The Day After — What's Next For NASA After the Supercommittee Failure?
As politicians from both parties blame each other for the collapse of the supercommittee deliberations yesterday, most people are wondering what comes next.
No easy answers are apparent.
By law – the Budget Control Act of 2011 to be specific – the failure of the supercommittee triggers automatic across-the-board spending cuts beginning in 2013, half from “defense” and half from “non-defense” discretionary spending. The non-defense spending reduction includes up to a 2 percent cut in Medicare payments to providers; Social Security and Medicaid are exempt from cuts. The remainder of the amount to be cut from non-defense spending would come from agencies like NASA, EPA, the Departments of Interior, Labor, Commerce (including NOAA), Education and so forth.
Of the $1.2 trillion sought, $216 billion is estimated to come from interest savings (since the debt will be lower, the government can pay less interest on that debt). That leaves about $1 trillion to come from spending cuts: $500 billion from defense and $500 billion from non-defense. The cuts are spread over 10 years (FY2013-2021).
What “defense” means in this context is being debated. Some argue the Budget Control Act makes clear it means only the Pentagon, but others insist that other national security spending is included. However it is defined, considerable attention is being focused on undoing those automatic cuts. So far no one appears to be objecting to the automatic cuts to non-defense spending.
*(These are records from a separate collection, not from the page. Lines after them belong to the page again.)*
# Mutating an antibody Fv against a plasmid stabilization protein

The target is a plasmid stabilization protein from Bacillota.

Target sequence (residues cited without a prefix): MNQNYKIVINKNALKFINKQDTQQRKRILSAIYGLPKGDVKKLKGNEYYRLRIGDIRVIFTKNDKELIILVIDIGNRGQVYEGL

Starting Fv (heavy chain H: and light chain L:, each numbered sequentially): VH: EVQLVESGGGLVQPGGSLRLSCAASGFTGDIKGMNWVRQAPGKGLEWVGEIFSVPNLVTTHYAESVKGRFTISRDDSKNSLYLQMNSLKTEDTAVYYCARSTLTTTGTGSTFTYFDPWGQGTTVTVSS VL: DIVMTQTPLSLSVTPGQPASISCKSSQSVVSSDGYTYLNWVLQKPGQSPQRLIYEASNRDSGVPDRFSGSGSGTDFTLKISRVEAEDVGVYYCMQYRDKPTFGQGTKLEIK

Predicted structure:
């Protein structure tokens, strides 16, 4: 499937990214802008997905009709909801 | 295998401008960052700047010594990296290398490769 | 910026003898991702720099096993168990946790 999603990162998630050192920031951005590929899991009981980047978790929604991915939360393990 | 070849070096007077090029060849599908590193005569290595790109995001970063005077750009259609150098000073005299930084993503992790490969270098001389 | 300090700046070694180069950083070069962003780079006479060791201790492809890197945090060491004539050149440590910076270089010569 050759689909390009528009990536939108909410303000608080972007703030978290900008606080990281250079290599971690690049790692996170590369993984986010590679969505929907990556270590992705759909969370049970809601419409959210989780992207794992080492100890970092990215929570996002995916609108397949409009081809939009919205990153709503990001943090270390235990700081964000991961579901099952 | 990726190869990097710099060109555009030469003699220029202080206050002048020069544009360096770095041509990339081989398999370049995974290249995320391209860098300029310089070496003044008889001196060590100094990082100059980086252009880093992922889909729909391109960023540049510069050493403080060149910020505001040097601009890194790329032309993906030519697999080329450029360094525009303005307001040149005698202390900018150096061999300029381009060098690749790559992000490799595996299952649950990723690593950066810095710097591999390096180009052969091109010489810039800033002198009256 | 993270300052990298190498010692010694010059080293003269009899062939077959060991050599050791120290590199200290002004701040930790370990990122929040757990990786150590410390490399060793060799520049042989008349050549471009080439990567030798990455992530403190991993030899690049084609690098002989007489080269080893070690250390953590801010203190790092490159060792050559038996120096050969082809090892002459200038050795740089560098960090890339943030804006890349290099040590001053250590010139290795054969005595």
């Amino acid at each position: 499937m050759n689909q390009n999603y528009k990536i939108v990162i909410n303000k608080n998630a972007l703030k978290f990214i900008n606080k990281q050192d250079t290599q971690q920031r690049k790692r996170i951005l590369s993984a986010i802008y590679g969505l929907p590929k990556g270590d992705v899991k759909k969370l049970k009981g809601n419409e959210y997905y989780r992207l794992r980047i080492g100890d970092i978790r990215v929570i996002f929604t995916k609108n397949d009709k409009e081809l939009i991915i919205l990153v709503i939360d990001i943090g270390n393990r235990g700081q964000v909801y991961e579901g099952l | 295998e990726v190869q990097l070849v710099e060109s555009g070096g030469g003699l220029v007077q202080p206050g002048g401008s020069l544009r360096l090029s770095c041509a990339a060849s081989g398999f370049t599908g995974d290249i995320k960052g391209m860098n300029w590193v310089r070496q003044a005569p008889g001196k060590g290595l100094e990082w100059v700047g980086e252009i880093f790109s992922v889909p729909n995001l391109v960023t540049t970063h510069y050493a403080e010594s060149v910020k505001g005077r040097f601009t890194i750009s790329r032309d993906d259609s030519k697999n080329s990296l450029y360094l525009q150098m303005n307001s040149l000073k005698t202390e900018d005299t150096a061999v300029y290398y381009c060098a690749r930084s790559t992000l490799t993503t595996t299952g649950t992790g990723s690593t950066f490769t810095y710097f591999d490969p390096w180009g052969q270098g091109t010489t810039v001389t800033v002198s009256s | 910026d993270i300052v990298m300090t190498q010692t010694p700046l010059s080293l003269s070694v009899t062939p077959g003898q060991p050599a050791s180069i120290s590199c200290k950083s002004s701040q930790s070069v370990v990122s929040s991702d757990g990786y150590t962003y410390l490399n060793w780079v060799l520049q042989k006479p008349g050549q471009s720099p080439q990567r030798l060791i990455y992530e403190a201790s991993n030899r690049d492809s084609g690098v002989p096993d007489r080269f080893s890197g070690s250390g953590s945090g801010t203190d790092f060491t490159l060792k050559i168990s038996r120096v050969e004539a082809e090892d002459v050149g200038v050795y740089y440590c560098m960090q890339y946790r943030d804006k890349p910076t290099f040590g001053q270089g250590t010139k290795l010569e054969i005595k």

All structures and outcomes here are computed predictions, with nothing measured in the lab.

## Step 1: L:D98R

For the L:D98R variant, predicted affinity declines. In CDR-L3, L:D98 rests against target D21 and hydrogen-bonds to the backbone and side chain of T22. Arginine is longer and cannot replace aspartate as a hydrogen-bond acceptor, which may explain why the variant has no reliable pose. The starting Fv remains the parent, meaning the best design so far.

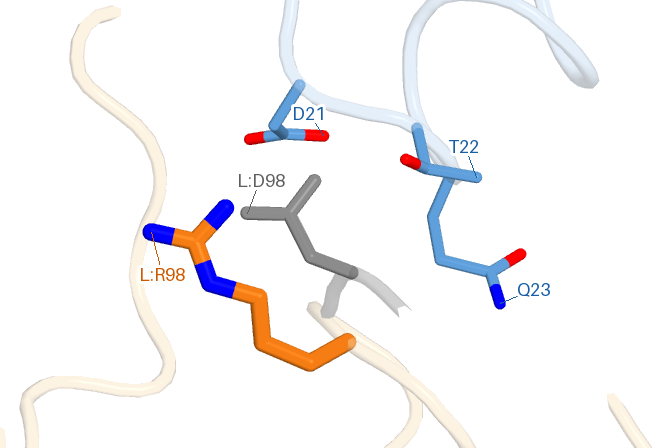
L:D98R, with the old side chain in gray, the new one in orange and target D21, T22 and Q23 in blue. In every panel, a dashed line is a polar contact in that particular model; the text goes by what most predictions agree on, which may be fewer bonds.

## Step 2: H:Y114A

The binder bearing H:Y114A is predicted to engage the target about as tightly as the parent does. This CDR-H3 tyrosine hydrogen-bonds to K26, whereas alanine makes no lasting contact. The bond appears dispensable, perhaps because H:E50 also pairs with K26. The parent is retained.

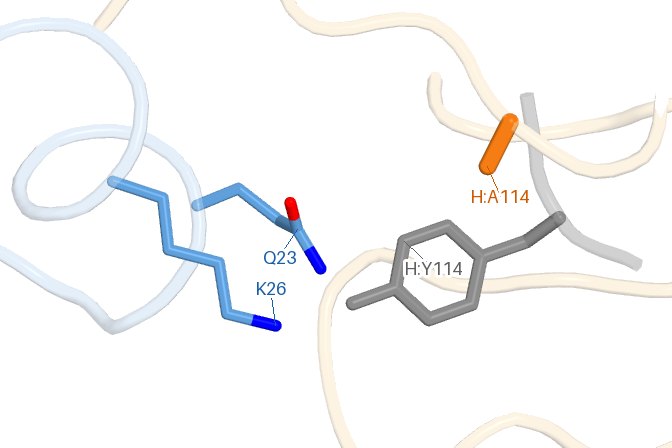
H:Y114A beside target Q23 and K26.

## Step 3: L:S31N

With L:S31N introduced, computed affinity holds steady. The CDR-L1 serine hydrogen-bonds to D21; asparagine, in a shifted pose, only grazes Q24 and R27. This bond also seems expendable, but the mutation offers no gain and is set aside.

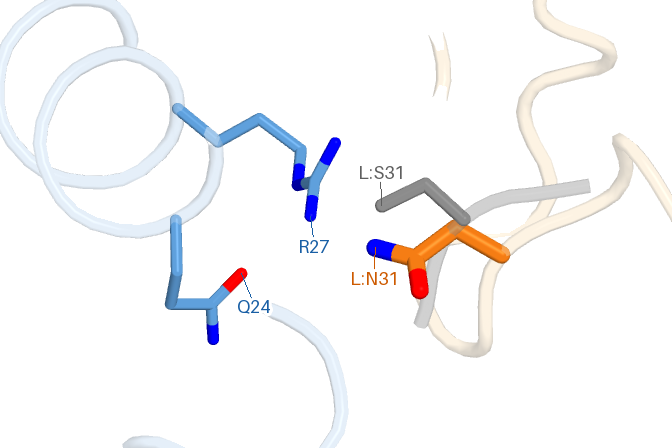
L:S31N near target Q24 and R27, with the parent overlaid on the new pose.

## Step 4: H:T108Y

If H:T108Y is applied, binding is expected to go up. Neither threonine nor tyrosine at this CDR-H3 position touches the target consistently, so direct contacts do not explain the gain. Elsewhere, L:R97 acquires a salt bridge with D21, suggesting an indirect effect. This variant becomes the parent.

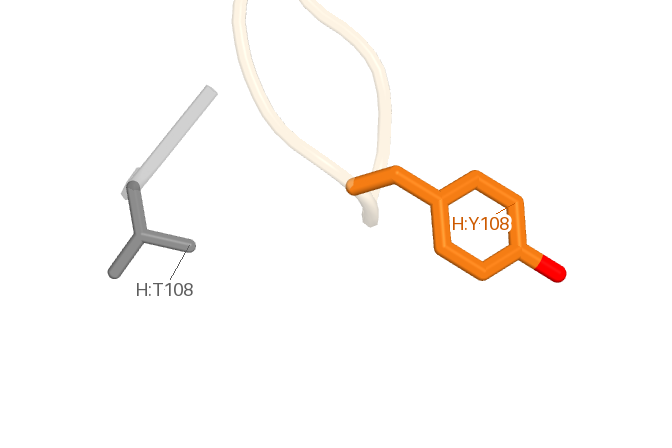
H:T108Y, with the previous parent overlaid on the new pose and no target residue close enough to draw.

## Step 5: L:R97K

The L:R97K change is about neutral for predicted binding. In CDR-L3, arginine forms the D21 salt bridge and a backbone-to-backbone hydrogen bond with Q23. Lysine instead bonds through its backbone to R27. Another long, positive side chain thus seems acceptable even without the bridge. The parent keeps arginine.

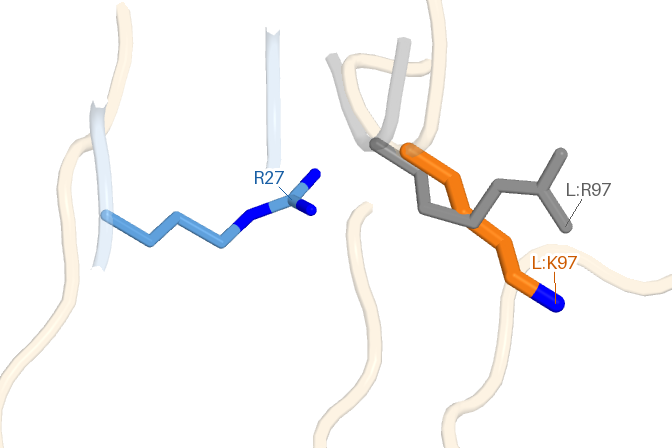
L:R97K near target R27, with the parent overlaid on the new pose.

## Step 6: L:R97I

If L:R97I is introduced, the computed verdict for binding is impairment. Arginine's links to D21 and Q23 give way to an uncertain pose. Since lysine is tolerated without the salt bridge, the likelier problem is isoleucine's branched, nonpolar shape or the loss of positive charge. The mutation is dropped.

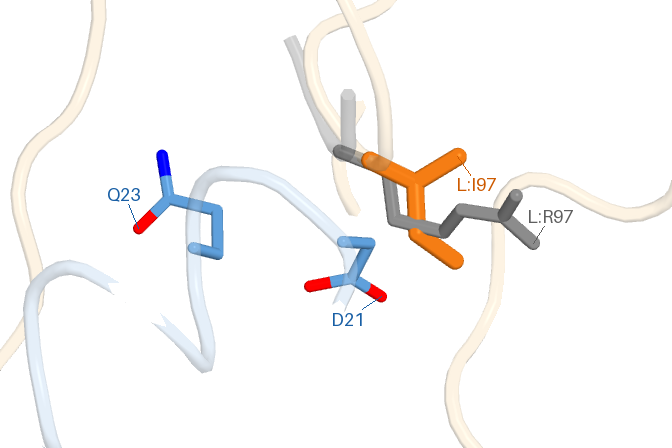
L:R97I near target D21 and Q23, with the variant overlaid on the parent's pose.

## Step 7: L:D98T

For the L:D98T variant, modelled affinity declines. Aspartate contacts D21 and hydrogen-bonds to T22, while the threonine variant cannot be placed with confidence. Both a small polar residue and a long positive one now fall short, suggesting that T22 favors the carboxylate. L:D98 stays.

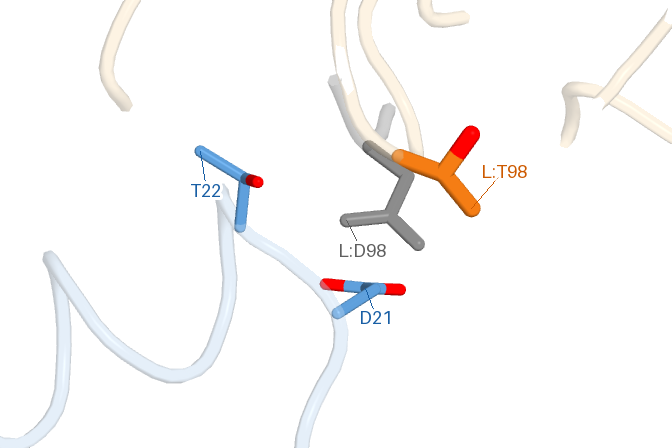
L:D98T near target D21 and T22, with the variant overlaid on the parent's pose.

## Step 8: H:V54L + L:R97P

It is impossible to determine at this stage what such cuts would mean to particular agencies or programs, but New Scientist, citing an expert from AAAS, estimates it at about 8 percent. The cut would be applied “across-the-board,” meaning that each activity would be cut by the same amount. This “meat-axe” approach, compared to a “scalpel” where cuts could be made based on merit or other determinants, is part of what has everyone up in arms. This draconian penalty for supercommittee failure was deliberately included in the Act as an incentive for them to reach agreement. It obviously did not work. President Obama has stated that he will veto any attempt to change the automatic cuts.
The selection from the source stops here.